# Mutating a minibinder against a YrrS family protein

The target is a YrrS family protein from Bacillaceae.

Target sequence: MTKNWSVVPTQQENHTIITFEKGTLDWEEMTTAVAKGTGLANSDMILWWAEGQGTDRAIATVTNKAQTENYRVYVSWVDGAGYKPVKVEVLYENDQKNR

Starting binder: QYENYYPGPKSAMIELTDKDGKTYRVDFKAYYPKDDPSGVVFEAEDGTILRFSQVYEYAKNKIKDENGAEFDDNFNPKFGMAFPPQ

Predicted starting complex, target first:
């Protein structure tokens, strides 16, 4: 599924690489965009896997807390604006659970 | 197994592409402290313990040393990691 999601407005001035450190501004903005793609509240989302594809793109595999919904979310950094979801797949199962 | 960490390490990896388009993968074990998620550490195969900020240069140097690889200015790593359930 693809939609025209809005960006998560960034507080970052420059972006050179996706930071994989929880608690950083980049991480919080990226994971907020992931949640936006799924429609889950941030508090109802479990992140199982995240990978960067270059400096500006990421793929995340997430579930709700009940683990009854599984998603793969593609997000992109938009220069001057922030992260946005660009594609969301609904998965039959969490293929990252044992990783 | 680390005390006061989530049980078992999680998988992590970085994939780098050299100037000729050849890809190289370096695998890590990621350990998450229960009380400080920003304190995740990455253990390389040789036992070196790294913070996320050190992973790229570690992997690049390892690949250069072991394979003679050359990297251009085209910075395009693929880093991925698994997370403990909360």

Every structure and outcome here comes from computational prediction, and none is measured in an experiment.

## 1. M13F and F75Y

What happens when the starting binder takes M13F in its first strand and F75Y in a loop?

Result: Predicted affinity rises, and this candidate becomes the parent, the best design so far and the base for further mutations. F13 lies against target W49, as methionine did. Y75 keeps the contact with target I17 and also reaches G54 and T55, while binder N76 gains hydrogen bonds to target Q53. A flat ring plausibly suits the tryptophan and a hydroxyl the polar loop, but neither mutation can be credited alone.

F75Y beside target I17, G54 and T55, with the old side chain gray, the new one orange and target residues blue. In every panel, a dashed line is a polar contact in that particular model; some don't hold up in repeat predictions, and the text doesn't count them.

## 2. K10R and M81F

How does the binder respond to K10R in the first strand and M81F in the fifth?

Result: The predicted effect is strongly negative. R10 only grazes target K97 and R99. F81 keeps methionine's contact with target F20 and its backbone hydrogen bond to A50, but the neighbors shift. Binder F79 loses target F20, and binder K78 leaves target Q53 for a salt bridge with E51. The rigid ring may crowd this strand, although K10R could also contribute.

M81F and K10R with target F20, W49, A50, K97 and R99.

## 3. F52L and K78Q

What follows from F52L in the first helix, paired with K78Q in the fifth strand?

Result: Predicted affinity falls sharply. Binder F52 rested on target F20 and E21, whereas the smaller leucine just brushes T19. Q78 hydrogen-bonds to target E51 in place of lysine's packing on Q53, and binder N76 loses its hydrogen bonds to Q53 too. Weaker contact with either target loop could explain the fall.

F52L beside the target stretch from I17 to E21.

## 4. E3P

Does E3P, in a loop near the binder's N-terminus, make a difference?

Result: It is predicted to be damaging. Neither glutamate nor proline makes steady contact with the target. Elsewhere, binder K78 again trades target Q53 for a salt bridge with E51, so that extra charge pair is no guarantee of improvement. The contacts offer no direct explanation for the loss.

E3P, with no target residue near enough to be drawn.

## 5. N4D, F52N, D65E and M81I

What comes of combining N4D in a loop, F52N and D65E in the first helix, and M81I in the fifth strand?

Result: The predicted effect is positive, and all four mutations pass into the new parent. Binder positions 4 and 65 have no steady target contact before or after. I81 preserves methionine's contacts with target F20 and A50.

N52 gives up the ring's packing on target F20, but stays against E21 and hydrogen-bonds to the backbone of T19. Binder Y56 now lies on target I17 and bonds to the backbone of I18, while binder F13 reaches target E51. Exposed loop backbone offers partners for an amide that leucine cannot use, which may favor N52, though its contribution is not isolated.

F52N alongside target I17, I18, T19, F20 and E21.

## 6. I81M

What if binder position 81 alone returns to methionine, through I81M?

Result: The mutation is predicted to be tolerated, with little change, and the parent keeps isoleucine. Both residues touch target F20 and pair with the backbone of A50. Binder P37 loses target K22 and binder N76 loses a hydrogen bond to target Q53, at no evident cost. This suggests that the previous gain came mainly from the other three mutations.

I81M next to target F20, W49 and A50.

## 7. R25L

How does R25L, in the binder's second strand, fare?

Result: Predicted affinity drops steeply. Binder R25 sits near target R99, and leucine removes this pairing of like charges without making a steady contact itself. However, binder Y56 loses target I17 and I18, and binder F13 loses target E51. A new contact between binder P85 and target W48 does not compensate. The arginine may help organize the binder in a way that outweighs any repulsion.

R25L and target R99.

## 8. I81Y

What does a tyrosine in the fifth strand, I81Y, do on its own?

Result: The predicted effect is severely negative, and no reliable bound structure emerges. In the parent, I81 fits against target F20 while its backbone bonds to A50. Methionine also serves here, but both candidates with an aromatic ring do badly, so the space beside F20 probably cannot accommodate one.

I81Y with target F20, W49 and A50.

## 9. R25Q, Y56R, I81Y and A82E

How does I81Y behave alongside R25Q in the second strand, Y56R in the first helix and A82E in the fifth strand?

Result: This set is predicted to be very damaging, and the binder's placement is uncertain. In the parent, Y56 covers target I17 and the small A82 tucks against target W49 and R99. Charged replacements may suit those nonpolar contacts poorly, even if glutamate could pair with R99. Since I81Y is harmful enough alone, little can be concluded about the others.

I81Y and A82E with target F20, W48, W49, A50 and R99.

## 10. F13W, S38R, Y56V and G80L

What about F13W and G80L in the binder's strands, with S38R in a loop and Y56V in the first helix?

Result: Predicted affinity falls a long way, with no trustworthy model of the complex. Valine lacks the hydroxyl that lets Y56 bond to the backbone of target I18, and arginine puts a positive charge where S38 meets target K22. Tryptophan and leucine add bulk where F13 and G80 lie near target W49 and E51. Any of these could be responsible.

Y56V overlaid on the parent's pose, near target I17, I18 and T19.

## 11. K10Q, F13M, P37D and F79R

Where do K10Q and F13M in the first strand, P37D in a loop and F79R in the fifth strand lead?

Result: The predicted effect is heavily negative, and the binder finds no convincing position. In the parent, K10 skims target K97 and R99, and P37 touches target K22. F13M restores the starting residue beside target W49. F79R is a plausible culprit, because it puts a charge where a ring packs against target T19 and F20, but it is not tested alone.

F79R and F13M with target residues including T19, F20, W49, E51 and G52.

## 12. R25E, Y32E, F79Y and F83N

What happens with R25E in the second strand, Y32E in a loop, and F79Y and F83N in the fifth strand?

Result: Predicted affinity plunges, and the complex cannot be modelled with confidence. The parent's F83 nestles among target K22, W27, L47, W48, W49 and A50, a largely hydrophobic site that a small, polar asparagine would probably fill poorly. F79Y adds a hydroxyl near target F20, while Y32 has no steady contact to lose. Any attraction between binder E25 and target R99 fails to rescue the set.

TASK PROMPT: Working from the material above, retype exactly the lines from the one with "## 1. M13F and F75Y" through the one with "Result: Predicted affinity rises, and", both included, and only those lines.

ANSWER SPACE:
## 1. M13F and F75Y

What happens when the starting binder takes M13F in its first strand and F75Y in a loop?

Result: Predicted affinity rises, and this candidate becomes the parent, the best design so far and the base for further mutations. F13 lies against target W49, as methionine did. Y75 keeps the contact with target I17 and also reaches G54 and T55, while binder N76 gains hydrogen bonds to target Q53. A flat ring plausibly suits the tryptophan and a hydroxyl the polar loop, but neither mutation can be credited alone.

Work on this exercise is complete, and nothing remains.